[Start of section]
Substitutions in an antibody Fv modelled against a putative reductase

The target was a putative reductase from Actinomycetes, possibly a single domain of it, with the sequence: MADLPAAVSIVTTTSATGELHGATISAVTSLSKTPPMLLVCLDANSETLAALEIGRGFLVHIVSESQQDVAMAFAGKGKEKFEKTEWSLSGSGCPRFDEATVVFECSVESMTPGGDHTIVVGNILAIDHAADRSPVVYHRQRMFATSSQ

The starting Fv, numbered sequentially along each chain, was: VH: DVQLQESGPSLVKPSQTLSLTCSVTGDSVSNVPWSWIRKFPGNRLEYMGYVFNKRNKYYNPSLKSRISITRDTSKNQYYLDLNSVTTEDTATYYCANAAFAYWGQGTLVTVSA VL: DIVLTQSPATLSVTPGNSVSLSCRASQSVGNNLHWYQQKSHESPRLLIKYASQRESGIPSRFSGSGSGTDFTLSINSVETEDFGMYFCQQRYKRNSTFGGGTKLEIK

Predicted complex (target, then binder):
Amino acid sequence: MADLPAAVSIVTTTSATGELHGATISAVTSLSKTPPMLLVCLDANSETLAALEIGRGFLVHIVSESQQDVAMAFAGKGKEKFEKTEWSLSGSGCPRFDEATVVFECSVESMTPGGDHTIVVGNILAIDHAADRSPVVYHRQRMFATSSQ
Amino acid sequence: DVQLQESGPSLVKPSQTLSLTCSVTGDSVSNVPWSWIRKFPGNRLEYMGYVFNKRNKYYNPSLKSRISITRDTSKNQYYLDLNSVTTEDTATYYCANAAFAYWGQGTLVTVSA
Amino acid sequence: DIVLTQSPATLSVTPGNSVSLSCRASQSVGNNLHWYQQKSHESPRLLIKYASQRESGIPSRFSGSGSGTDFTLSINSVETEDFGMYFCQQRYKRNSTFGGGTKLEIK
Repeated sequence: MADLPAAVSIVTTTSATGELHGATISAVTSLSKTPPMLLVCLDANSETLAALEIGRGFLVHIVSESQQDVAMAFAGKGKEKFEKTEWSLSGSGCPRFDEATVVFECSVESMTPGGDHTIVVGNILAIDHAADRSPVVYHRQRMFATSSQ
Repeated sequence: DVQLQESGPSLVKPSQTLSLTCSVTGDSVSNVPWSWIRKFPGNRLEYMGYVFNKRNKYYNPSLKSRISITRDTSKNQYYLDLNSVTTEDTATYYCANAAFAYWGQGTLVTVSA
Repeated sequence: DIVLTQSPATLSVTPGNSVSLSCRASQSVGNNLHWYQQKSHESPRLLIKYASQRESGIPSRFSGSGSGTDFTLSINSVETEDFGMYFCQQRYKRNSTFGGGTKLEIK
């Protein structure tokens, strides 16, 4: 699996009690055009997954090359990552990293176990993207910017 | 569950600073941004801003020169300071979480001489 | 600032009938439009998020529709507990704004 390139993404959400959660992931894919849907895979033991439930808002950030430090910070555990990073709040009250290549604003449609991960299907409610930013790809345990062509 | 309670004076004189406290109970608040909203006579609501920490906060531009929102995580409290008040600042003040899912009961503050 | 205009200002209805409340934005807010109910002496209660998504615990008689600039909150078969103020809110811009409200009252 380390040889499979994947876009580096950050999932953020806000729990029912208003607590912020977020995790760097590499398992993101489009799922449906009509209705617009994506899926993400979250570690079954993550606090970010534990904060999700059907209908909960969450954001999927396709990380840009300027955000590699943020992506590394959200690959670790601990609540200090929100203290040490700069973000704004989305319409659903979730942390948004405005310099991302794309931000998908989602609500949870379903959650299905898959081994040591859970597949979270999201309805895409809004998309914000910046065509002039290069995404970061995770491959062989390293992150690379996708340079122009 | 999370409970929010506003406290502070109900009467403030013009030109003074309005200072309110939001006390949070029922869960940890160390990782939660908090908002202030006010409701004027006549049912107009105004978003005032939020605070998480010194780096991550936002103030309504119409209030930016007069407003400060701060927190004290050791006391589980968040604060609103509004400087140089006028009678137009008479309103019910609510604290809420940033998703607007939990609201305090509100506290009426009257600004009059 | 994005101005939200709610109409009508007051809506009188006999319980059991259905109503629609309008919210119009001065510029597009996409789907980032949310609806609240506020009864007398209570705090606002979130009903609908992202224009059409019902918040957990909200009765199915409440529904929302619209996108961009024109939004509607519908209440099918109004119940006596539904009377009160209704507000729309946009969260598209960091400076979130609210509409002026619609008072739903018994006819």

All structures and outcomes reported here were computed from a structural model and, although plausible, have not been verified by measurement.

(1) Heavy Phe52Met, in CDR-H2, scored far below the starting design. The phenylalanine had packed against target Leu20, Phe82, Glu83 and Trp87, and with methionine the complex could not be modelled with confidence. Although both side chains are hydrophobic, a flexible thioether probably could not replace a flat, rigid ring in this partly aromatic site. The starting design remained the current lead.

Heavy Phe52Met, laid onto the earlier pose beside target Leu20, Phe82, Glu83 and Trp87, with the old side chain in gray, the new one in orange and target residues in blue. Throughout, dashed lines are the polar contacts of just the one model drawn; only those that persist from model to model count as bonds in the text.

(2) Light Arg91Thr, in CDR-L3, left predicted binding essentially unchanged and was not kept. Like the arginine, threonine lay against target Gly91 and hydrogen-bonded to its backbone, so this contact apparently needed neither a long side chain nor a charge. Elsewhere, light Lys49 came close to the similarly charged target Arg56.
[End of section]
### [Problem]
Repeat each entry above, keeping every word exact.

### [Completed exercise]
Substitutions in an antibody Fv modelled against a putative reductase

The target was a putative reductase from Actinomycetes, possibly a single domain of it, with the sequence: MADLPAAVSIVTTTSATGELHGATISAVTSLSKTPPMLLVCLDANSETLAALEIGRGFLVHIVSESQQDVAMAFAGKGKEKFEKTEWSLSGSGCPRFDEATVVFECSVESMTPGGDHTIVVGNILAIDHAADRSPVVYHRQRMFATSSQ

The starting Fv, numbered sequentially along each chain, was: VH: DVQLQESGPSLVKPSQTLSLTCSVTGDSVSNVPWSWIRKFPGNRLEYMGYVFNKRNKYYNPSLKSRISITRDTSKNQYYLDLNSVTTEDTATYYCANAAFAYWGQGTLVTVSA VL: DIVLTQSPATLSVTPGNSVSLSCRASQSVGNNLHWYQQKSHESPRLLIKYASQRESGIPSRFSGSGSGTDFTLSINSVETEDFGMYFCQQRYKRNSTFGGGTKLEIK

Predicted complex (target, then binder):
Amino acid sequence: MADLPAAVSIVTTTSATGELHGATISAVTSLSKTPPMLLVCLDANSETLAALEIGRGFLVHIVSESQQDVAMAFAGKGKEKFEKTEWSLSGSGCPRFDEATVVFECSVESMTPGGDHTIVVGNILAIDHAADRSPVVYHRQRMFATSSQ
Amino acid sequence: DVQLQESGPSLVKPSQTLSLTCSVTGDSVSNVPWSWIRKFPGNRLEYMGYVFNKRNKYYNPSLKSRISITRDTSKNQYYLDLNSVTTEDTATYYCANAAFAYWGQGTLVTVSA
Amino acid sequence: DIVLTQSPATLSVTPGNSVSLSCRASQSVGNNLHWYQQKSHESPRLLIKYASQRESGIPSRFSGSGSGTDFTLSINSVETEDFGMYFCQQRYKRNSTFGGGTKLEIK
Repeated sequence: MADLPAAVSIVTTTSATGELHGATISAVTSLSKTPPMLLVCLDANSETLAALEIGRGFLVHIVSESQQDVAMAFAGKGKEKFEKTEWSLSGSGCPRFDEATVVFECSVESMTPGGDHTIVVGNILAIDHAADRSPVVYHRQRMFATSSQ
Repeated sequence: DVQLQESGPSLVKPSQTLSLTCSVTGDSVSNVPWSWIRKFPGNRLEYMGYVFNKRNKYYNPSLKSRISITRDTSKNQYYLDLNSVTTEDTATYYCANAAFAYWGQGTLVTVSA
Repeated sequence: DIVLTQSPATLSVTPGNSVSLSCRASQSVGNNLHWYQQKSHESPRLLIKYASQRESGIPSRFSGSGSGTDFTLSINSVETEDFGMYFCQQRYKRNSTFGGGTKLEIK
């Protein structure tokens, strides 16, 4: 699996009690055009997954090359990552990293176990993207910017 | 569950600073941004801003020169300071979480001489 | 600032009938439009998020529709507990704004 390139993404959400959660992931894919849907895979033991439930808002950030430090910070555990990073709040009250290549604003449609991960299907409610930013790809345990062509 | 309670004076004189406290109970608040909203006579609501920490906060531009929102995580409290008040600042003040899912009961503050 | 205009200002209805409340934005807010109910002496209660998504615990008689600039909150078969103020809110811009409200009252 380390040889499979994947876009580096950050999932953020806000729990029912208003607590912020977020995790760097590499398992993101489009799922449906009509209705617009994506899926993400979250570690079954993550606090970010534990904060999700059907209908909960969450954001999927396709990380840009300027955000590699943020992506590394959200690959670790601990609540200090929100203290040490700069973000704004989305319409659903979730942390948004405005310099991302794309931000998908989602609500949870379903959650299905898959081994040591859970597949979270999201309805895409809004998309914000910046065509002039290069995404970061995770491959062989390293992150690379996708340079122009 | 999370409970929010506003406290502070109900009467403030013009030109003074309005200072309110939001006390949070029922869960940890160390990782939660908090908002202030006010409701004027006549049912107009105004978003005032939020605070998480010194780096991550936002103030309504119409209030930016007069407003400060701060927190004290050791006391589980968040604060609103509004400087140089006028009678137009008479309103019910609510604290809420940033998703607007939990609201305090509100506290009426009257600004009059 | 994005101005939200709610109409009508007051809506009188006999319980059991259905109503629609309008919210119009001065510029597009996409789907980032949310609806609240506020009864007398209570705090606002979130009903609908992202224009059409019902918040957990909200009765199915409440529904929302619209996108961009024109939004509607519908209440099918109004119940006596539904009377009160209704507000729309946009969260598209960091400076979130609210509409002026619609008072739903018994006819």

All structures and outcomes reported here were computed from a structural model and, although plausible, have not been verified by measurement.

(1) Heavy Phe52Met, in CDR-H2, scored far below the starting design. The phenylalanine had packed against target Leu20, Phe82, Glu83 and Trp87, and with methionine the complex could not be modelled with confidence. Although both side chains are hydrophobic, a flexible thioether probably could not replace a flat, rigid ring in this partly aromatic site. The starting design remained the current lead.

Heavy Phe52Met, laid onto the earlier pose beside target Leu20, Phe82, Glu83 and Trp87, with the old side chain in gray, the new one in orange and target residues in blue. Throughout, dashed lines are the polar contacts of just the one model drawn; only those that persist from model to model count as bonds in the text.

(2) Light Arg91Thr, in CDR-L3, left predicted binding essentially unchanged and was not kept. Like the arginine, threonine lay against target Gly91 and hydrogen-bonded to its backbone, so this contact apparently needed neither a long side chain nor a charge. Elsewhere, light Lys49 came close to the similarly charged target Arg56.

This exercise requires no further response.